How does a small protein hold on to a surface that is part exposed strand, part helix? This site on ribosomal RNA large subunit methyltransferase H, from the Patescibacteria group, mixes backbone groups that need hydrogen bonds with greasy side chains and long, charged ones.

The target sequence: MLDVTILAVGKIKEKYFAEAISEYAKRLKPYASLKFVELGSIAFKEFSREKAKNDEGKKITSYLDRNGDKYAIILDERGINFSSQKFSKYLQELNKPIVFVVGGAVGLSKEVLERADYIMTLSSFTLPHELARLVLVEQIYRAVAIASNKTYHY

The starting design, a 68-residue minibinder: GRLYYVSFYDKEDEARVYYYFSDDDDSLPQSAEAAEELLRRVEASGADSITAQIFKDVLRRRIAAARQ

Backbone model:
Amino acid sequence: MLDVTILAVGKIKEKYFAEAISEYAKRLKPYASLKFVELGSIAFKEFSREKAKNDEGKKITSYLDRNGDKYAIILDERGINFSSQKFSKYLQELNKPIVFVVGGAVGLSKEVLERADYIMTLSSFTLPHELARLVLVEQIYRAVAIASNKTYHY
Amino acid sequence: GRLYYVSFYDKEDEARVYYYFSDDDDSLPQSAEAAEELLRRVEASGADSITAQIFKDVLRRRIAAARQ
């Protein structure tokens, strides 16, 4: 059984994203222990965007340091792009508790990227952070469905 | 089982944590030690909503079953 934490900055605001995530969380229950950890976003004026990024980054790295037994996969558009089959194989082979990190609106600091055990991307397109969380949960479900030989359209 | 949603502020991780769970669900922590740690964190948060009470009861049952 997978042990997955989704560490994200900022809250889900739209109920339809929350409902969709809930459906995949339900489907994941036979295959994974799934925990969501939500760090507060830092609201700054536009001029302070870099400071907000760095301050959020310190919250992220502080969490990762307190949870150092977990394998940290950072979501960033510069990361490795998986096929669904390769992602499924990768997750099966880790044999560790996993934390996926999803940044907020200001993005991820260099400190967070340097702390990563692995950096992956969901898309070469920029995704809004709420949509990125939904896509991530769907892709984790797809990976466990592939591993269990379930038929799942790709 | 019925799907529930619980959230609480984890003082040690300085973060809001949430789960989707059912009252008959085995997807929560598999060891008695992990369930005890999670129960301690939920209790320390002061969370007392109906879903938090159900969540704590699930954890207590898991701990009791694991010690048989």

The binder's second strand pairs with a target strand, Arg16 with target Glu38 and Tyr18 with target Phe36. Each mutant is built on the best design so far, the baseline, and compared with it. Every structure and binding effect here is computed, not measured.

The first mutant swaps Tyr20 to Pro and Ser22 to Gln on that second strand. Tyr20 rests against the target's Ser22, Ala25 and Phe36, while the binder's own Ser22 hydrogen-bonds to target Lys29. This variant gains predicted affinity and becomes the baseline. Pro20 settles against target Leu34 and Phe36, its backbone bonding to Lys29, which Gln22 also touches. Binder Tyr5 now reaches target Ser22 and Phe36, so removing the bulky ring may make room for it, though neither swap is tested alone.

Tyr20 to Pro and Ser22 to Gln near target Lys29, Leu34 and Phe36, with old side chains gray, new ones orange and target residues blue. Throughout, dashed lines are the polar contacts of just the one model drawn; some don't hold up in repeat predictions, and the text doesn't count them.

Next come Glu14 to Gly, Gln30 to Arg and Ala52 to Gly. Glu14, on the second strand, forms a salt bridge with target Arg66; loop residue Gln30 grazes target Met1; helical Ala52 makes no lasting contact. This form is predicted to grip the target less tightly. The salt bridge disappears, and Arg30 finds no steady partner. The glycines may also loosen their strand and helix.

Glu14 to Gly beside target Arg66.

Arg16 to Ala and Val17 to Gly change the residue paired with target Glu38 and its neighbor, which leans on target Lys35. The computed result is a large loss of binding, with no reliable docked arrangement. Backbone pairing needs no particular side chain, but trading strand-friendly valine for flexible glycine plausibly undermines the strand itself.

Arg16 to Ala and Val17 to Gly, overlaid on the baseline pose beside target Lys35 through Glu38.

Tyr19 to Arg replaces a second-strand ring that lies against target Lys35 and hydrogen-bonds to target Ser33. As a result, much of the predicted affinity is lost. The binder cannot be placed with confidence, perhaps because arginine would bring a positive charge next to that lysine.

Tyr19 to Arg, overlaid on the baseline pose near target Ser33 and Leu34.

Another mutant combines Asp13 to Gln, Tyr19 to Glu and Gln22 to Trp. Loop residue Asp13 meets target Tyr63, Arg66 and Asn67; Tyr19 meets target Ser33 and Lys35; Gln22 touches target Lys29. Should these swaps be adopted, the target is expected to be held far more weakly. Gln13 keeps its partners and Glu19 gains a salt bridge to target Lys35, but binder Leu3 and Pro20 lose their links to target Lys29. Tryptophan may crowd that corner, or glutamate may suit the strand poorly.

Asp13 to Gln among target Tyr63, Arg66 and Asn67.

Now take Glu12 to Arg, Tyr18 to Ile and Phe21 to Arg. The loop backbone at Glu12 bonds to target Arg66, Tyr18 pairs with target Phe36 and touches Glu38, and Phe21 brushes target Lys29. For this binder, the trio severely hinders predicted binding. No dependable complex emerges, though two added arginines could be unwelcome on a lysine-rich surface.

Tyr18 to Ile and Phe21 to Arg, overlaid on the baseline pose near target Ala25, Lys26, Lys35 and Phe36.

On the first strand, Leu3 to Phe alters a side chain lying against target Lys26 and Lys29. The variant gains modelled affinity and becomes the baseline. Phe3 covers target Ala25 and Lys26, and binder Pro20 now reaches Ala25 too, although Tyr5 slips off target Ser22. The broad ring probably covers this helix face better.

····················

### [TO DO]
Reproduce all records exactly, without omissions.

### [SOLUTION TO THE PROBLEM]
How does a small protein hold on to a surface that is part exposed strand, part helix? This site on ribosomal RNA large subunit methyltransferase H, from the Patescibacteria group, mixes backbone groups that need hydrogen bonds with greasy side chains and long, charged ones.

The target sequence: MLDVTILAVGKIKEKYFAEAISEYAKRLKPYASLKFVELGSIAFKEFSREKAKNDEGKKITSYLDRNGDKYAIILDERGINFSSQKFSKYLQELNKPIVFVVGGAVGLSKEVLERADYIMTLSSFTLPHELARLVLVEQIYRAVAIASNKTYHY

The starting design, a 68-residue minibinder: GRLYYVSFYDKEDEARVYYYFSDDDDSLPQSAEAAEELLRRVEASGADSITAQIFKDVLRRRIAAARQ

Backbone model:
Amino acid sequence: MLDVTILAVGKIKEKYFAEAISEYAKRLKPYASLKFVELGSIAFKEFSREKAKNDEGKKITSYLDRNGDKYAIILDERGINFSSQKFSKYLQELNKPIVFVVGGAVGLSKEVLERADYIMTLSSFTLPHELARLVLVEQIYRAVAIASNKTYHY
Amino acid sequence: GRLYYVSFYDKEDEARVYYYFSDDDDSLPQSAEAAEELLRRVEASGADSITAQIFKDVLRRRIAAARQ
């Protein structure tokens, strides 16, 4: 059984994203222990965007340091792009508790990227952070469905 | 089982944590030690909503079953 934490900055605001995530969380229950950890976003004026990024980054790295037994996969558009089959194989082979990190609106600091055990991307397109969380949960479900030989359209 | 949603502020991780769970669900922590740690964190948060009470009861049952 997978042990997955989704560490994200900022809250889900739209109920339809929350409902969709809930459906995949339900489907994941036979295959994974799934925990969501939500760090507060830092609201700054536009001029302070870099400071907000760095301050959020310190919250992220502080969490990762307190949870150092977990394998940290950072979501960033510069990361490795998986096929669904390769992602499924990768997750099966880790044999560790996993934390996926999803940044907020200001993005991820260099400190967070340097702390990563692995950096992956969901898309070469920029995704809004709420949509990125939904896509991530769907892709984790797809990976466990592939591993269990379930038929799942790709 | 019925799907529930619980959230609480984890003082040690300085973060809001949430789960989707059912009252008959085995997807929560598999060891008695992990369930005890999670129960301690939920209790320390002061969370007392109906879903938090159900969540704590699930954890207590898991701990009791694991010690048989």

The binder's second strand pairs with a target strand, Arg16 with target Glu38 and Tyr18 with target Phe36. Each mutant is built on the best design so far, the baseline, and compared with it. Every structure and binding effect here is computed, not measured.

The first mutant swaps Tyr20 to Pro and Ser22 to Gln on that second strand. Tyr20 rests against the target's Ser22, Ala25 and Phe36, while the binder's own Ser22 hydrogen-bonds to target Lys29. This variant gains predicted affinity and becomes the baseline. Pro20 settles against target Leu34 and Phe36, its backbone bonding to Lys29, which Gln22 also touches. Binder Tyr5 now reaches target Ser22 and Phe36, so removing the bulky ring may make room for it, though neither swap is tested alone.

Tyr20 to Pro and Ser22 to Gln near target Lys29, Leu34 and Phe36, with old side chains gray, new ones orange and target residues blue. Throughout, dashed lines are the polar contacts of just the one model drawn; some don't hold up in repeat predictions, and the text doesn't count them.

Next come Glu14 to Gly, Gln30 to Arg and Ala52 to Gly. Glu14, on the second strand, forms a salt bridge with target Arg66; loop residue Gln30 grazes target Met1; helical Ala52 makes no lasting contact. This form is predicted to grip the target less tightly. The salt bridge disappears, and Arg30 finds no steady partner. The glycines may also loosen their strand and helix.

Glu14 to Gly beside target Arg66.

Arg16 to Ala and Val17 to Gly change the residue paired with target Glu38 and its neighbor, which leans on target Lys35. The computed result is a large loss of binding, with no reliable docked arrangement. Backbone pairing needs no particular side chain, but trading strand-friendly valine for flexible glycine plausibly undermines the strand itself.

Arg16 to Ala and Val17 to Gly, overlaid on the baseline pose beside target Lys35 through Glu38.

Tyr19 to Arg replaces a second-strand ring that lies against target Lys35 and hydrogen-bonds to target Ser33. As a result, much of the predicted affinity is lost. The binder cannot be placed with confidence, perhaps because arginine would bring a positive charge next to that lysine.

Tyr19 to Arg, overlaid on the baseline pose near target Ser33 and Leu34.

Another mutant combines Asp13 to Gln, Tyr19 to Glu and Gln22 to Trp. Loop residue Asp13 meets target Tyr63, Arg66 and Asn67; Tyr19 meets target Ser33 and Lys35; Gln22 touches target Lys29. Should these swaps be adopted, the target is expected to be held far more weakly. Gln13 keeps its partners and Glu19 gains a salt bridge to target Lys35, but binder Leu3 and Pro20 lose their links to target Lys29. Tryptophan may crowd that corner, or glutamate may suit the strand poorly.

Asp13 to Gln among target Tyr63, Arg66 and Asn67.

Now take Glu12 to Arg, Tyr18 to Ile and Phe21 to Arg. The loop backbone at Glu12 bonds to target Arg66, Tyr18 pairs with target Phe36 and touches Glu38, and Phe21 brushes target Lys29. For this binder, the trio severely hinders predicted binding. No dependable complex emerges, though two added arginines could be unwelcome on a lysine-rich surface.

Tyr18 to Ile and Phe21 to Arg, overlaid on the baseline pose near target Ala25, Lys26, Lys35 and Phe36.

On the first strand, Leu3 to Phe alters a side chain lying against target Lys26 and Lys29. The variant gains modelled affinity and becomes the baseline. Phe3 covers target Ala25 and Lys26, and binder Pro20 now reaches Ala25 too, although Tyr5 slips off target Ser22. The broad ring probably covers this helix face better.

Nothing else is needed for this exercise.